━━━ Data section ━━━

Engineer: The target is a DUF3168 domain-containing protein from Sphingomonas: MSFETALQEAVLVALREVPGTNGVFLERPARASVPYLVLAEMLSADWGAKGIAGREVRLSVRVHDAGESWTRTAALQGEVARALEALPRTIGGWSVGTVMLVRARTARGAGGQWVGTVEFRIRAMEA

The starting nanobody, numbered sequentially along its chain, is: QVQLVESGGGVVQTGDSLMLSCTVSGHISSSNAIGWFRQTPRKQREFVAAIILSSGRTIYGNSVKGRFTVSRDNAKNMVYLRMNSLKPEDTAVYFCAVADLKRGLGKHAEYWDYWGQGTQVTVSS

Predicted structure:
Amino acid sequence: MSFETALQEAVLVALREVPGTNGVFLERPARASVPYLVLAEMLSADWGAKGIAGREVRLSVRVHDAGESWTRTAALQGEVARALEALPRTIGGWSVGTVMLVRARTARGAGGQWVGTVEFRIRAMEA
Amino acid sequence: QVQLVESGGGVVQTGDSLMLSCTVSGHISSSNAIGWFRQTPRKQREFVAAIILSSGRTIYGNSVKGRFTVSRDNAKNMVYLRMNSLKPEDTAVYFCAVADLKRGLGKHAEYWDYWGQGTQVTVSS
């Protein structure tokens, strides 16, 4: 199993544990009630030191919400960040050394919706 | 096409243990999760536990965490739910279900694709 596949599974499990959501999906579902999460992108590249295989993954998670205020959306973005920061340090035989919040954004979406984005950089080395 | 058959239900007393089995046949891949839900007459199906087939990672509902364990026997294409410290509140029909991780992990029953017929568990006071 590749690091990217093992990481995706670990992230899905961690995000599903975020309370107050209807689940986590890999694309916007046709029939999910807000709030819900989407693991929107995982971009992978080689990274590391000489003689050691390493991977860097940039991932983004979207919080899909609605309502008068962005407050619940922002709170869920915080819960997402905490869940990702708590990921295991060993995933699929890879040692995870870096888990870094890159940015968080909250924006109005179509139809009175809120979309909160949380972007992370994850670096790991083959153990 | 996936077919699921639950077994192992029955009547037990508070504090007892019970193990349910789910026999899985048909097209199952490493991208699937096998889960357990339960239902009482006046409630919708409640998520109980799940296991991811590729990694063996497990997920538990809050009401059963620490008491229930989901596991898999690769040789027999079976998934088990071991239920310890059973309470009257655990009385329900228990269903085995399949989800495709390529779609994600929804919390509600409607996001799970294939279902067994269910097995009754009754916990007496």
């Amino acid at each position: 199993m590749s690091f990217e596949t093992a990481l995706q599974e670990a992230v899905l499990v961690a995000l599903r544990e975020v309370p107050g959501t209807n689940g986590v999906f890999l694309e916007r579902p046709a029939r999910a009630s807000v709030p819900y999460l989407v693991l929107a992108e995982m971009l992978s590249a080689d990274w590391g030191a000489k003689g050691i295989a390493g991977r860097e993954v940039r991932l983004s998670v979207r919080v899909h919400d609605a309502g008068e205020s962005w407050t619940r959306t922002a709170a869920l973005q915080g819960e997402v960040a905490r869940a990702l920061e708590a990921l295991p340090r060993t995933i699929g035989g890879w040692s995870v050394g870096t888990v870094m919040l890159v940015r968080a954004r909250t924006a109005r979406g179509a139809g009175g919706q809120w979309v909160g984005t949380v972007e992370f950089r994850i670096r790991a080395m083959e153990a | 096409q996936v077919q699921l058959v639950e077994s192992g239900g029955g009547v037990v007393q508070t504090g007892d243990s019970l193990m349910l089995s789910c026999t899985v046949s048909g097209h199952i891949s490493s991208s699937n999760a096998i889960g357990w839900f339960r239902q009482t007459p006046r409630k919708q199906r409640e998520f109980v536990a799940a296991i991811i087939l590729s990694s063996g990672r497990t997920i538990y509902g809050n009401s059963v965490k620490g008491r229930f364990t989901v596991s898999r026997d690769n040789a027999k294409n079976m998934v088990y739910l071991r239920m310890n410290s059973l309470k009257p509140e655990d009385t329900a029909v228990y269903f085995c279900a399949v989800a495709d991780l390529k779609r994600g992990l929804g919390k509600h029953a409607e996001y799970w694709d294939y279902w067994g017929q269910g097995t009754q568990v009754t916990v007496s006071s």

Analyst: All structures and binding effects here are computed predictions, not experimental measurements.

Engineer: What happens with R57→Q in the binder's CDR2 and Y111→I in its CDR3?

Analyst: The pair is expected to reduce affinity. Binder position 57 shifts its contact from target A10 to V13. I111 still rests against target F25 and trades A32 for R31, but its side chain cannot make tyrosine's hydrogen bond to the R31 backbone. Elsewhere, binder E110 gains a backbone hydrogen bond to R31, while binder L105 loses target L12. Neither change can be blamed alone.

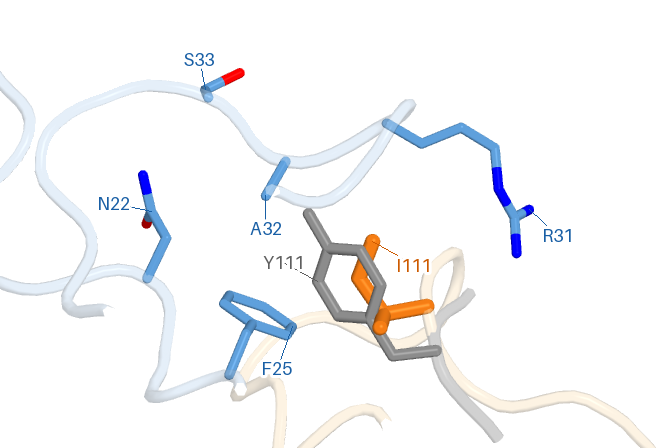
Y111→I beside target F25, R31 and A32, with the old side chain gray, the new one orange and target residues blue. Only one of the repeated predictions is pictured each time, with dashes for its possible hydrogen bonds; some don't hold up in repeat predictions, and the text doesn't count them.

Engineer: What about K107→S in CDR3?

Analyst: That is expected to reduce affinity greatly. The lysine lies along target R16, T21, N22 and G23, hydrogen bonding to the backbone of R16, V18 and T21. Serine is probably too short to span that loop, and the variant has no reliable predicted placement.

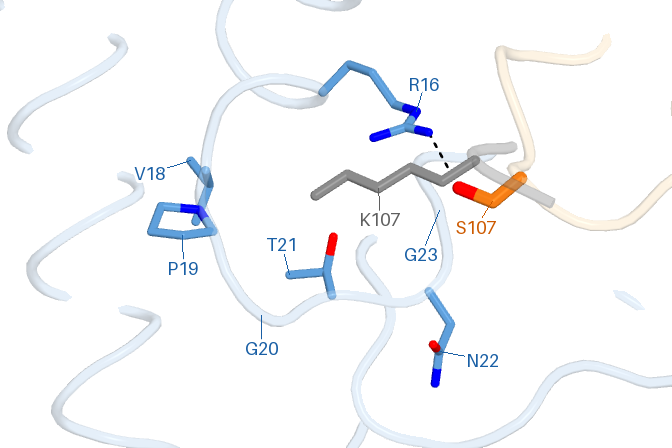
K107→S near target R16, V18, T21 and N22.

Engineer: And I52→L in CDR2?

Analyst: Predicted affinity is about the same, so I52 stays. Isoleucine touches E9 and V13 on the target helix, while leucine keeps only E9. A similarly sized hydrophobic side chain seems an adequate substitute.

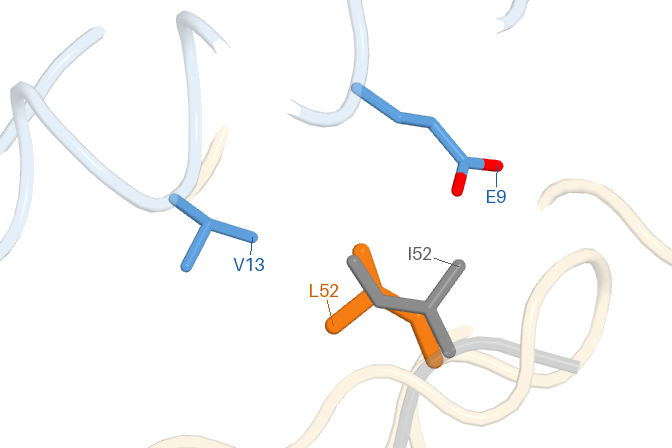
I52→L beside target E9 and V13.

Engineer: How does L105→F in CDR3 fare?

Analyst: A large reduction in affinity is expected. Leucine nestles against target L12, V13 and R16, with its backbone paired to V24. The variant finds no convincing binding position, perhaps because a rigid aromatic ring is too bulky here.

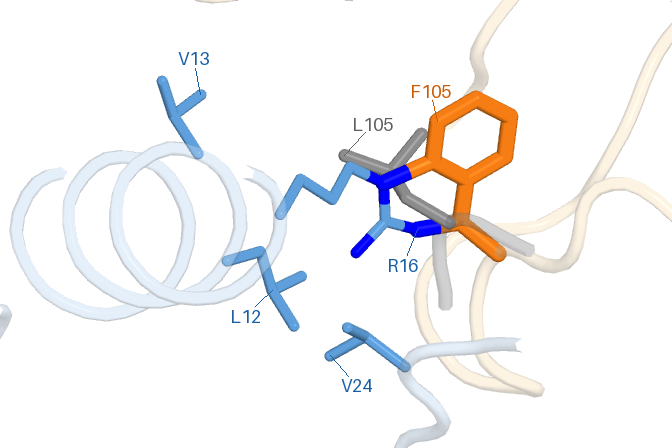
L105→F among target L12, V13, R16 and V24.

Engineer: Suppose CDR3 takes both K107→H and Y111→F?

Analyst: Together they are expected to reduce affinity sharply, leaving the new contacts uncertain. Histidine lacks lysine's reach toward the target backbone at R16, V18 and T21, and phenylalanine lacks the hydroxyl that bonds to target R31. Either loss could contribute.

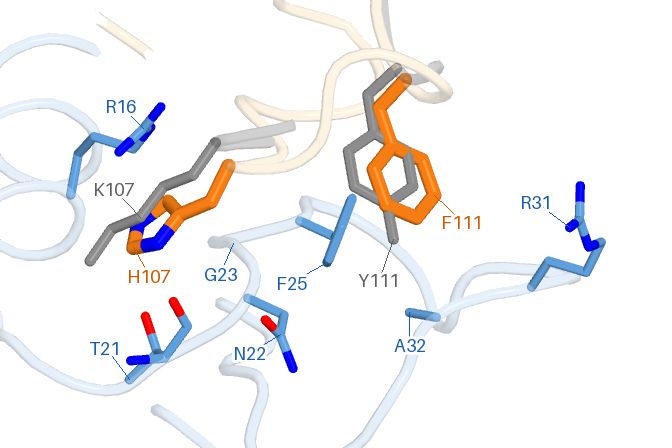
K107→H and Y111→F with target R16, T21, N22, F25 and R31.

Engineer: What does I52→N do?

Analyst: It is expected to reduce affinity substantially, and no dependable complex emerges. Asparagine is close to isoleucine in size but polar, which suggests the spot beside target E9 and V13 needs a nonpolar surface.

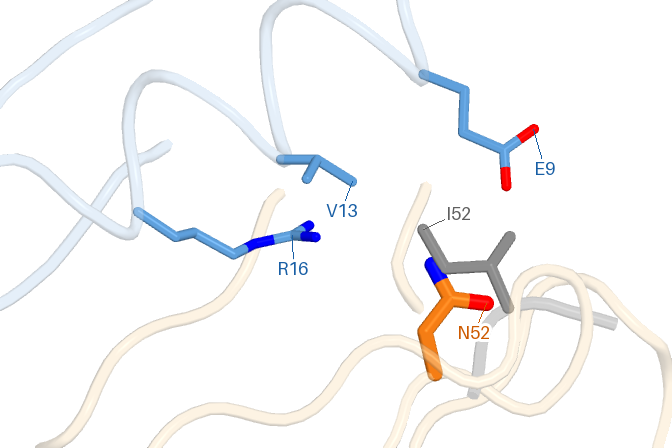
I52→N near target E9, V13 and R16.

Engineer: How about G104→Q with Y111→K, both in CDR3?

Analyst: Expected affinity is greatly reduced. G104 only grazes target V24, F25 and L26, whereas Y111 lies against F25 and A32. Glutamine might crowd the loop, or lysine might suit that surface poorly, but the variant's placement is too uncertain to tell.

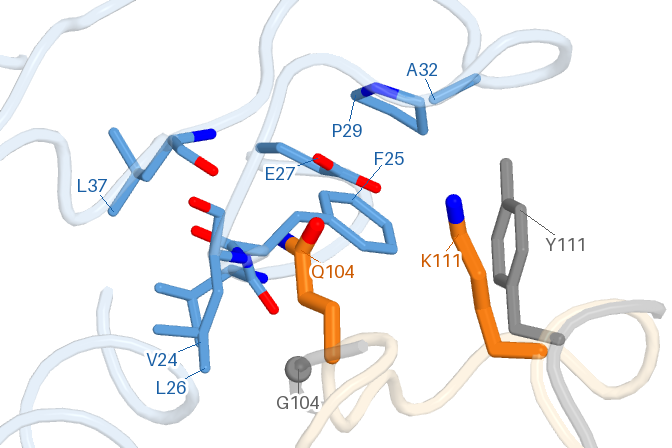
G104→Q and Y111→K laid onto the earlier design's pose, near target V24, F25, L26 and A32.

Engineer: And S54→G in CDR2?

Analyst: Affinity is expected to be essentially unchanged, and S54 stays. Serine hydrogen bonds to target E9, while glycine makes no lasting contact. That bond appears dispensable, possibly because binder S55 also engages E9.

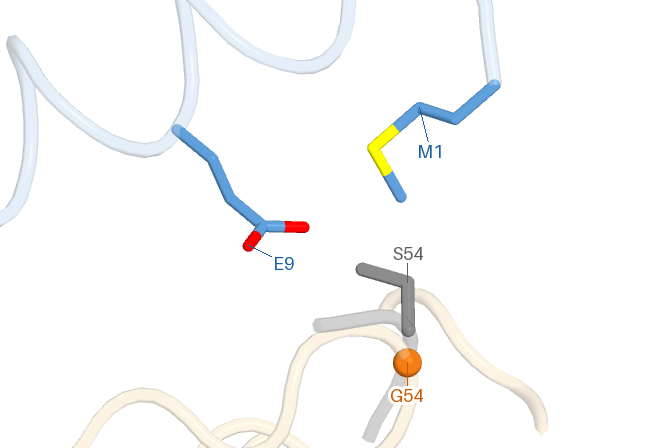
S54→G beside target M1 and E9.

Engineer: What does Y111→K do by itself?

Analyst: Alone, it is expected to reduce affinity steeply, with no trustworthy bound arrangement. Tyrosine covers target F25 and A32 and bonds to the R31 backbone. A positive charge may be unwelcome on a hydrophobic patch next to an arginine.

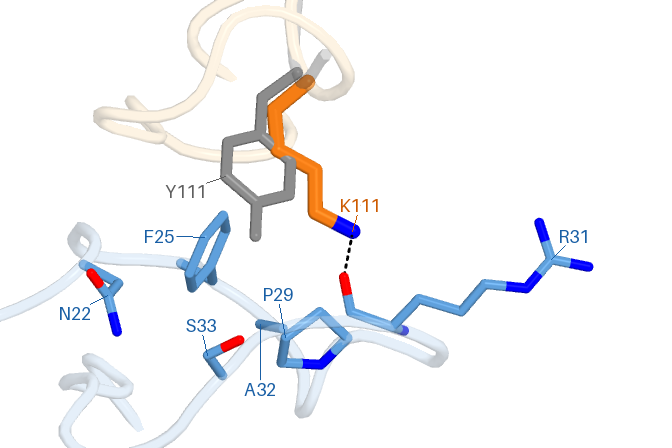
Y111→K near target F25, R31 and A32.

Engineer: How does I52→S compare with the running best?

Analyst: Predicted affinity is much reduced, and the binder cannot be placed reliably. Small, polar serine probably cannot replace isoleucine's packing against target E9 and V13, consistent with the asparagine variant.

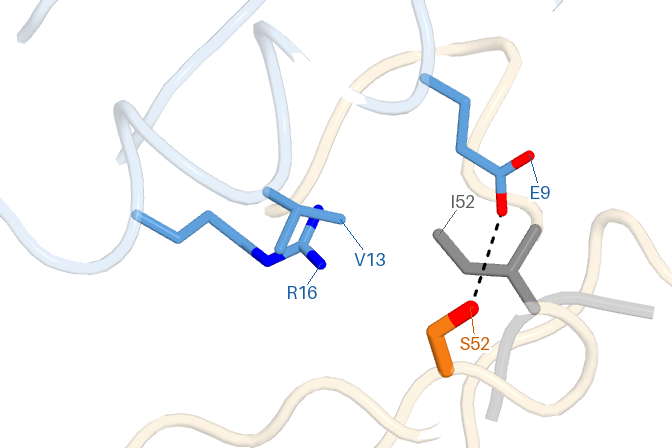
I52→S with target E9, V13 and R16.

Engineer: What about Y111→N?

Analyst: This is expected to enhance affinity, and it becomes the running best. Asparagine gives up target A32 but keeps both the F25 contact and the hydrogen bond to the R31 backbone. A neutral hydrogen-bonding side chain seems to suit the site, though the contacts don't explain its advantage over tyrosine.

━━━

Exercise goal: Line by line, restate the data above exactly as it stands, minus the pictures.

Result of this exercise:
Engineer: The target is a DUF3168 domain-containing protein from Sphingomonas: MSFETALQEAVLVALREVPGTNGVFLERPARASVPYLVLAEMLSADWGAKGIAGREVRLSVRVHDAGESWTRTAALQGEVARALEALPRTIGGWSVGTVMLVRARTARGAGGQWVGTVEFRIRAMEA

The starting nanobody, numbered sequentially along its chain, is: QVQLVESGGGVVQTGDSLMLSCTVSGHISSSNAIGWFRQTPRKQREFVAAIILSSGRTIYGNSVKGRFTVSRDNAKNMVYLRMNSLKPEDTAVYFCAVADLKRGLGKHAEYWDYWGQGTQVTVSS

Predicted structure:
Amino acid sequence: MSFETALQEAVLVALREVPGTNGVFLERPARASVPYLVLAEMLSADWGAKGIAGREVRLSVRVHDAGESWTRTAALQGEVARALEALPRTIGGWSVGTVMLVRARTARGAGGQWVGTVEFRIRAMEA
Amino acid sequence: QVQLVESGGGVVQTGDSLMLSCTVSGHISSSNAIGWFRQTPRKQREFVAAIILSSGRTIYGNSVKGRFTVSRDNAKNMVYLRMNSLKPEDTAVYFCAVADLKRGLGKHAEYWDYWGQGTQVTVSS
């Protein structure tokens, strides 16, 4: 199993544990009630030191919400960040050394919706 | 096409243990999760536990965490739910279900694709 596949599974499990959501999906579902999460992108590249295989993954998670205020959306973005920061340090035989919040954004979406984005950089080395 | 058959239900007393089995046949891949839900007459199906087939990672509902364990026997294409410290509140029909991780992990029953017929568990006071 590749690091990217093992990481995706670990992230899905961690995000599903975020309370107050209807689940986590890999694309916007046709029939999910807000709030819900989407693991929107995982971009992978080689990274590391000489003689050691390493991977860097940039991932983004979207919080899909609605309502008068962005407050619940922002709170869920915080819960997402905490869940990702708590990921295991060993995933699929890879040692995870870096888990870094890159940015968080909250924006109005179509139809009175809120979309909160949380972007992370994850670096790991083959153990 | 996936077919699921639950077994192992029955009547037990508070504090007892019970193990349910789910026999899985048909097209199952490493991208699937096998889960357990339960239902009482006046409630919708409640998520109980799940296991991811590729990694063996497990997920538990809050009401059963620490008491229930989901596991898999690769040789027999079976998934088990071991239920310890059973309470009257655990009385329900228990269903085995399949989800495709390529779609994600929804919390509600409607996001799970294939279902067994269910097995009754009754916990007496």
């Amino acid at each position: 199993m590749s690091f990217e596949t093992a990481l995706q599974e670990a992230v899905l499990v961690a995000l599903r544990e975020v309370p107050g959501t209807n689940g986590v999906f890999l694309e916007r579902p046709a029939r999910a009630s807000v709030p819900y999460l989407v693991l929107a992108e995982m971009l992978s590249a080689d990274w590391g030191a000489k003689g050691i295989a390493g991977r860097e993954v940039r991932l983004s998670v979207r919080v899909h919400d609605a309502g008068e205020s962005w407050t619940r959306t922002a709170a869920l973005q915080g819960e997402v960040a905490r869940a990702l920061e708590a990921l295991p340090r060993t995933i699929g035989g890879w040692s995870v050394g870096t888990v870094m919040l890159v940015r968080a954004r909250t924006a109005r979406g179509a139809g009175g919706q809120w979309v909160g984005t949380v972007e992370f950089r994850i670096r790991a080395m083959e153990a | 096409q996936v077919q699921l058959v639950e077994s192992g239900g029955g009547v037990v007393q508070t504090g007892d243990s019970l193990m349910l089995s789910c026999t899985v046949s048909g097209h199952i891949s490493s991208s699937n999760a096998i889960g357990w839900f339960r239902q009482t007459p006046r409630k919708q199906r409640e998520f109980v536990a799940a296991i991811i087939l590729s990694s063996g990672r497990t997920i538990y509902g809050n009401s059963v965490k620490g008491r229930f364990t989901v596991s898999r026997d690769n040789a027999k294409n079976m998934v088990y739910l071991r239920m310890n410290s059973l309470k009257p509140e655990d009385t329900a029909v228990y269903f085995c279900a399949v989800a495709d991780l390529k779609r994600g992990l929804g919390k509600h029953a409607e996001y799970w694709d294939y279902w067994g017929q269910g097995t009754q568990v009754t916990v007496s006071s």

Analyst: All structures and binding effects here are computed predictions, not experimental measurements.

Engineer: What happens with R57→Q in the binder's CDR2 and Y111→I in its CDR3?

Analyst: The pair is expected to reduce affinity. Binder position 57 shifts its contact from target A10 to V13. I111 still rests against target F25 and trades A32 for R31, but its side chain cannot make tyrosine's hydrogen bond to the R31 backbone. Elsewhere, binder E110 gains a backbone hydrogen bond to R31, while binder L105 loses target L12. Neither change can be blamed alone.

Y111→I beside target F25, R31 and A32, with the old side chain gray, the new one orange and target residues blue. Only one of the repeated predictions is pictured each time, with dashes for its possible hydrogen bonds; some don't hold up in repeat predictions, and the text doesn't count them.

Engineer: What about K107→S in CDR3?

Analyst: That is expected to reduce affinity greatly. The lysine lies along target R16, T21, N22 and G23, hydrogen bonding to the backbone of R16, V18 and T21. Serine is probably too short to span that loop, and the variant has no reliable predicted placement.

K107→S near target R16, V18, T21 and N22.

Engineer: And I52→L in CDR2?

Analyst: Predicted affinity is about the same, so I52 stays. Isoleucine touches E9 and V13 on the target helix, while leucine keeps only E9. A similarly sized hydrophobic side chain seems an adequate substitute.

I52→L beside target E9 and V13.

Engineer: How does L105→F in CDR3 fare?

Analyst: A large reduction in affinity is expected. Leucine nestles against target L12, V13 and R16, with its backbone paired to V24. The variant finds no convincing binding position, perhaps because a rigid aromatic ring is too bulky here.

L105→F among target L12, V13, R16 and V24.

Engineer: Suppose CDR3 takes both K107→H and Y111→F?

Analyst: Together they are expected to reduce affinity sharply, leaving the new contacts uncertain. Histidine lacks lysine's reach toward the target backbone at R16, V18 and T21, and phenylalanine lacks the hydroxyl that bonds to target R31. Either loss could contribute.

K107→H and Y111→F with target R16, T21, N22, F25 and R31.

Engineer: What does I52→N do?

Analyst: It is expected to reduce affinity substantially, and no dependable complex emerges. Asparagine is close to isoleucine in size but polar, which suggests the spot beside target E9 and V13 needs a nonpolar surface.

I52→N near target E9, V13 and R16.

Engineer: How about G104→Q with Y111→K, both in CDR3?

Analyst: Expected affinity is greatly reduced. G104 only grazes target V24, F25 and L26, whereas Y111 lies against F25 and A32. Glutamine might crowd the loop, or lysine might suit that surface poorly, but the variant's placement is too uncertain to tell.

G104→Q and Y111→K laid onto the earlier design's pose, near target V24, F25, L26 and A32.

Engineer: And S54→G in CDR2?

Analyst: Affinity is expected to be essentially unchanged, and S54 stays. Serine hydrogen bonds to target E9, while glycine makes no lasting contact. That bond appears dispensable, possibly because binder S55 also engages E9.

S54→G beside target M1 and E9.

Engineer: What does Y111→K do by itself?

Analyst: Alone, it is expected to reduce affinity steeply, with no trustworthy bound arrangement. Tyrosine covers target F25 and A32 and bonds to the R31 backbone. A positive charge may be unwelcome on a hydrophobic patch next to an arginine.

Y111→K near target F25, R31 and A32.

Engineer: How does I52→S compare with the running best?

Analyst: Predicted affinity is much reduced, and the binder cannot be placed reliably. Small, polar serine probably cannot replace isoleucine's packing against target E9 and V13, consistent with the asparagine variant.

I52→S with target E9, V13 and R16.

Engineer: What about Y111→N?

Analyst: This is expected to enhance affinity, and it becomes the running best. Asparagine gives up target A32 but keeps both the F25 contact and the hydrogen bond to the R31 backbone. A neutral hydrogen-bonding side chain seems to suit the site, though the contacts don't explain its advantage over tyrosine.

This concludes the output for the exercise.